Activity:
Please retype the listing below exactly, from its opening line through the line where "The starting Fv, numbered" appears.

--- Input Enclosed Below ---

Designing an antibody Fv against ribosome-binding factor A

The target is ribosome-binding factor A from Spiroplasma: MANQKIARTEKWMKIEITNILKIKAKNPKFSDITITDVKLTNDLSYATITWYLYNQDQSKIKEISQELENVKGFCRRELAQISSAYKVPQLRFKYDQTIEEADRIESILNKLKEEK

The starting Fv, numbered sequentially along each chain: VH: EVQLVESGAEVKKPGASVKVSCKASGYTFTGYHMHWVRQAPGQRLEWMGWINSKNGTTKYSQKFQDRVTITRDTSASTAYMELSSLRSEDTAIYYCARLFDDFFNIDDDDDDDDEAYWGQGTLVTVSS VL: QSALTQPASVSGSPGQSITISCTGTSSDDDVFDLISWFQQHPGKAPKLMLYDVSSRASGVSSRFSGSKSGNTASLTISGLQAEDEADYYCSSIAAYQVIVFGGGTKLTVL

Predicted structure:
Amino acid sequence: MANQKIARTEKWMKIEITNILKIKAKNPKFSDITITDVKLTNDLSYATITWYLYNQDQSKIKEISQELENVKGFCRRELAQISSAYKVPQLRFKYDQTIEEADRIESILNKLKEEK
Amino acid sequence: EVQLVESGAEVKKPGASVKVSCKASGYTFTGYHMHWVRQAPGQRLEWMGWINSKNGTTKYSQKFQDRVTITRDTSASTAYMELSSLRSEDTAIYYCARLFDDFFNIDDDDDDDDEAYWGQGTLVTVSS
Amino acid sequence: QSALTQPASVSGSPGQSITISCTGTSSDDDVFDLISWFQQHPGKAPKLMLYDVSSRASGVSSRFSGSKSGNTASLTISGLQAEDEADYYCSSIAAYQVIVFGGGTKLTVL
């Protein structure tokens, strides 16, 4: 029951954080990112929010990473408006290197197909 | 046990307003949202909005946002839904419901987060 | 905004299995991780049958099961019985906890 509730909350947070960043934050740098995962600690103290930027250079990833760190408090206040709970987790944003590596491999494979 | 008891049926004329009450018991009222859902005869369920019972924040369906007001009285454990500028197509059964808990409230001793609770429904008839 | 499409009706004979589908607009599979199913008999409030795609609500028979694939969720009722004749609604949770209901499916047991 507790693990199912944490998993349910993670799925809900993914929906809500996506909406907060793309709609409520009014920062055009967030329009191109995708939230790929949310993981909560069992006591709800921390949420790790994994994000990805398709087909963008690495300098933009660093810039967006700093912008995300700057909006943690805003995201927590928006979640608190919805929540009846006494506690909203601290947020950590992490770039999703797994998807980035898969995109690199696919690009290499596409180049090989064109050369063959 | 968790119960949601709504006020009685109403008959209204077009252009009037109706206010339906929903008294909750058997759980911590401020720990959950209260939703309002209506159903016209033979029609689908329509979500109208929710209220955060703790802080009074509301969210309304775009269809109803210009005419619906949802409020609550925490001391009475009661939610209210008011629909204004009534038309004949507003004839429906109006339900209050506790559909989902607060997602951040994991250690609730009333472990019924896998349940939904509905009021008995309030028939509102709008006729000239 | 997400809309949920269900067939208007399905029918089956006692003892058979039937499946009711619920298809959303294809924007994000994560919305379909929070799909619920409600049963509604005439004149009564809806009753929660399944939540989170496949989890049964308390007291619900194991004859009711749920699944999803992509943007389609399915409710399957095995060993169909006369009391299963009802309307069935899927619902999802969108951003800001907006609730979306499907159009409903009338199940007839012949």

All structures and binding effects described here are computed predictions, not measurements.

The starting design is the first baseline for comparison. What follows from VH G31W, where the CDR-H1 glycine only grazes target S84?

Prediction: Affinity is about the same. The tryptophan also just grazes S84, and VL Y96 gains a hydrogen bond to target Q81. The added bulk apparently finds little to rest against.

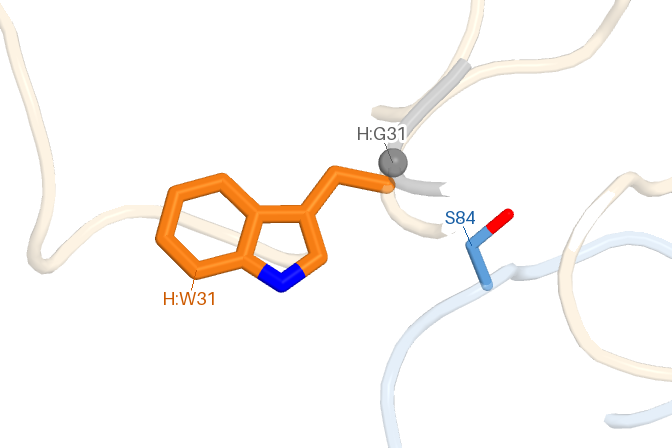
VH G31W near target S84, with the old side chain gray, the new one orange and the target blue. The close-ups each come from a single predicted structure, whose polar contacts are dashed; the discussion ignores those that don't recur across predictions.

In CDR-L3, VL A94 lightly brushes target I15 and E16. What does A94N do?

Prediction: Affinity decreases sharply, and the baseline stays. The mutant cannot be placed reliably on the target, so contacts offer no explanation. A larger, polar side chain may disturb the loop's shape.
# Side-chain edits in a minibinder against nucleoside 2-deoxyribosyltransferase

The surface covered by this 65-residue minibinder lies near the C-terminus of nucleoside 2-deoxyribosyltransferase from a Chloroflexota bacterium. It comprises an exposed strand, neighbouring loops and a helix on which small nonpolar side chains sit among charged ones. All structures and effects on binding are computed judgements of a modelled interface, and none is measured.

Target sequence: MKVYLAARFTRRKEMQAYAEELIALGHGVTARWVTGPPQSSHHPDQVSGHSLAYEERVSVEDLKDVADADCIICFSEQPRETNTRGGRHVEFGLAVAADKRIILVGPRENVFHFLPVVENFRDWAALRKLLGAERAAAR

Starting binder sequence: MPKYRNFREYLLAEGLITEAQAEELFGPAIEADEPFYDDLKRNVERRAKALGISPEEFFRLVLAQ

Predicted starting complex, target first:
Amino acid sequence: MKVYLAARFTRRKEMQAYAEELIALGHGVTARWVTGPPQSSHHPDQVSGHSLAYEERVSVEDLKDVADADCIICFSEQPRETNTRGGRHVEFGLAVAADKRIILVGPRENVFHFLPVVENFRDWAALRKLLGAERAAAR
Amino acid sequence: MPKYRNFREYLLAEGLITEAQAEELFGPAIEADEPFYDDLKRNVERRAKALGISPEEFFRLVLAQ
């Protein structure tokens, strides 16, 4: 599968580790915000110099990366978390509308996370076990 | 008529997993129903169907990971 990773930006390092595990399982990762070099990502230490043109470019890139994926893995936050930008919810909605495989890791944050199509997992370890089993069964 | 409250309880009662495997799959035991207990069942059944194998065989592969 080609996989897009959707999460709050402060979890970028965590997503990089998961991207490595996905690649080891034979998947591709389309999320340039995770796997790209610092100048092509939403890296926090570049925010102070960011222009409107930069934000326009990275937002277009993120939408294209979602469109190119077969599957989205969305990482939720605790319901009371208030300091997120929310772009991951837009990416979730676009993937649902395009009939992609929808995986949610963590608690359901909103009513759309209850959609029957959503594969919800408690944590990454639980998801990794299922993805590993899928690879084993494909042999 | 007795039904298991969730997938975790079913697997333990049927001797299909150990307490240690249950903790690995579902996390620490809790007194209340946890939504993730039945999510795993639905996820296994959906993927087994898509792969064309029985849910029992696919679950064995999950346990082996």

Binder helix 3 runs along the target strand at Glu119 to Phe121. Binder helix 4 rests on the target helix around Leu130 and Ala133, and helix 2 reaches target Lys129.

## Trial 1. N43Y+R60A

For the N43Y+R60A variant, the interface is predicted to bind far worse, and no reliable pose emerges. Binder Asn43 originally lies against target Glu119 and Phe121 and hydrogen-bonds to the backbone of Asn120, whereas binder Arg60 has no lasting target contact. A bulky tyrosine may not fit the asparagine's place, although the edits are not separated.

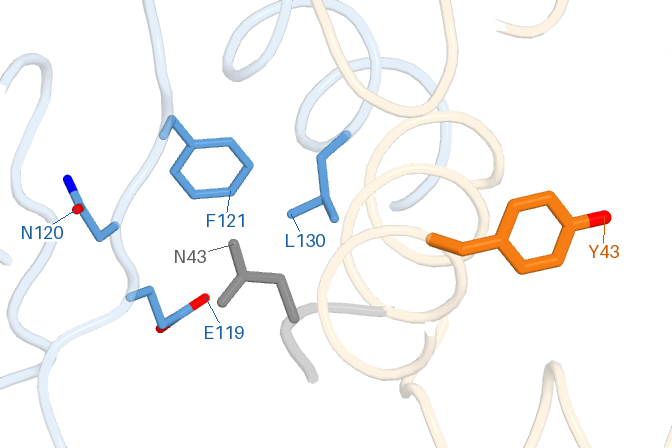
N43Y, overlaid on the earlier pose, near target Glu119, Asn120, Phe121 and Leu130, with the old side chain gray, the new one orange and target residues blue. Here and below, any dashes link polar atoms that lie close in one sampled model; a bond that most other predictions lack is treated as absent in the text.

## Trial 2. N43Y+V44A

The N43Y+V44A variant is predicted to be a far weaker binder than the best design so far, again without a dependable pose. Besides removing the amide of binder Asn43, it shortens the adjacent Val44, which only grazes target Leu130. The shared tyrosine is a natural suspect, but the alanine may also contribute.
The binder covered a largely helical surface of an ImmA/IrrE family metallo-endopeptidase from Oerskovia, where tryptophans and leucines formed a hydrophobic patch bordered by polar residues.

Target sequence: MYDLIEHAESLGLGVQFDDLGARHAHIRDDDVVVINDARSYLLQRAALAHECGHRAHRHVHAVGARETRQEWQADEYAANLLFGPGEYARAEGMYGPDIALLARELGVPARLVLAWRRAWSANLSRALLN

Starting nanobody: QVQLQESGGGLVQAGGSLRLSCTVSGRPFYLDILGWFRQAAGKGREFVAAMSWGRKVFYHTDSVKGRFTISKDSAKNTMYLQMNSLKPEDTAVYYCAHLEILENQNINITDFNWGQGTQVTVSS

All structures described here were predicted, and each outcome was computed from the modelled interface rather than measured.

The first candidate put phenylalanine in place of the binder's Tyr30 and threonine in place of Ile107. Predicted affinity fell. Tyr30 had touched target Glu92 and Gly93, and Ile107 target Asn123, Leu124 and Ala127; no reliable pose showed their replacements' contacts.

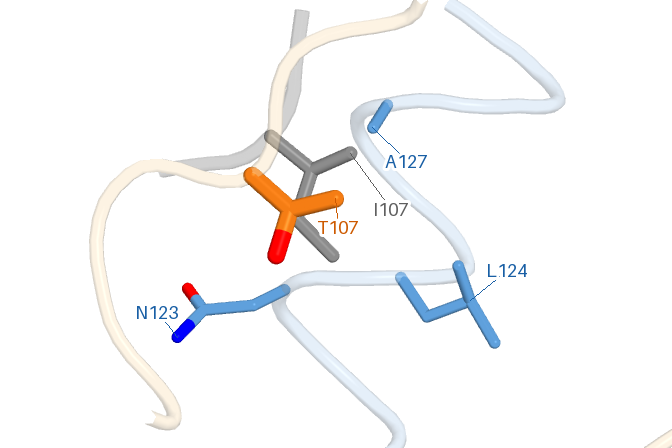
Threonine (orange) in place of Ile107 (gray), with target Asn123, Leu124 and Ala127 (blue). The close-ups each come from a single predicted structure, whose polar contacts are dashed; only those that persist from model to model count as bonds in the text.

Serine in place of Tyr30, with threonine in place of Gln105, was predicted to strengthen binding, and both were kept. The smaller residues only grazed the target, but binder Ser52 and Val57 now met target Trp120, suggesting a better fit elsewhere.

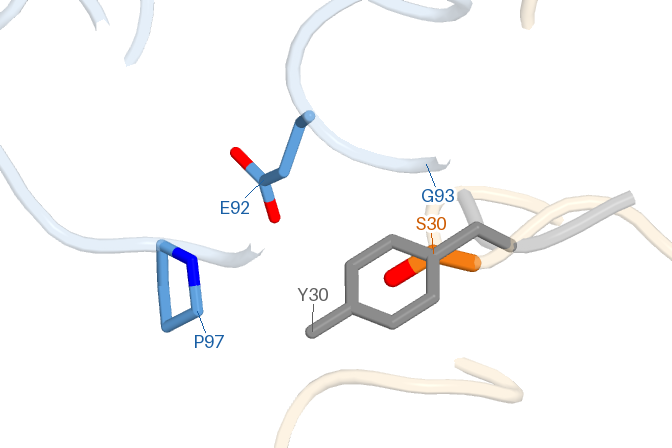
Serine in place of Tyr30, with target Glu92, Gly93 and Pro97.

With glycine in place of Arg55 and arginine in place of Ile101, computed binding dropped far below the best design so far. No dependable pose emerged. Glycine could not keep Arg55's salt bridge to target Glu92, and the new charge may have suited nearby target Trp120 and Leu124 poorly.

--- End of Enclosed Input ---

Solution for this task:
Designing an antibody Fv against ribosome-binding factor A

The target is ribosome-binding factor A from Spiroplasma: MANQKIARTEKWMKIEITNILKIKAKNPKFSDITITDVKLTNDLSYATITWYLYNQDQSKIKEISQELENVKGFCRRELAQISSAYKVPQLRFKYDQTIEEADRIESILNKLKEEK

The starting Fv, numbered sequentially along each chain: VH: EVQLVESGAEVKKPGASVKVSCKASGYTFTGYHMHWVRQAPGQRLEWMGWINSKNGTTKYSQKFQDRVTITRDTSASTAYMELSSLRSEDTAIYYCARLFDDFFNIDDDDDDDDEAYWGQGTLVTVSS VL: QSALTQPASVSGSPGQSITISCTGTSSDDDVFDLISWFQQHPGKAPKLMLYDVSSRASGVSSRFSGSKSGNTASLTISGLQAEDEADYYCSSIAAYQVIVFGGGTKLTVL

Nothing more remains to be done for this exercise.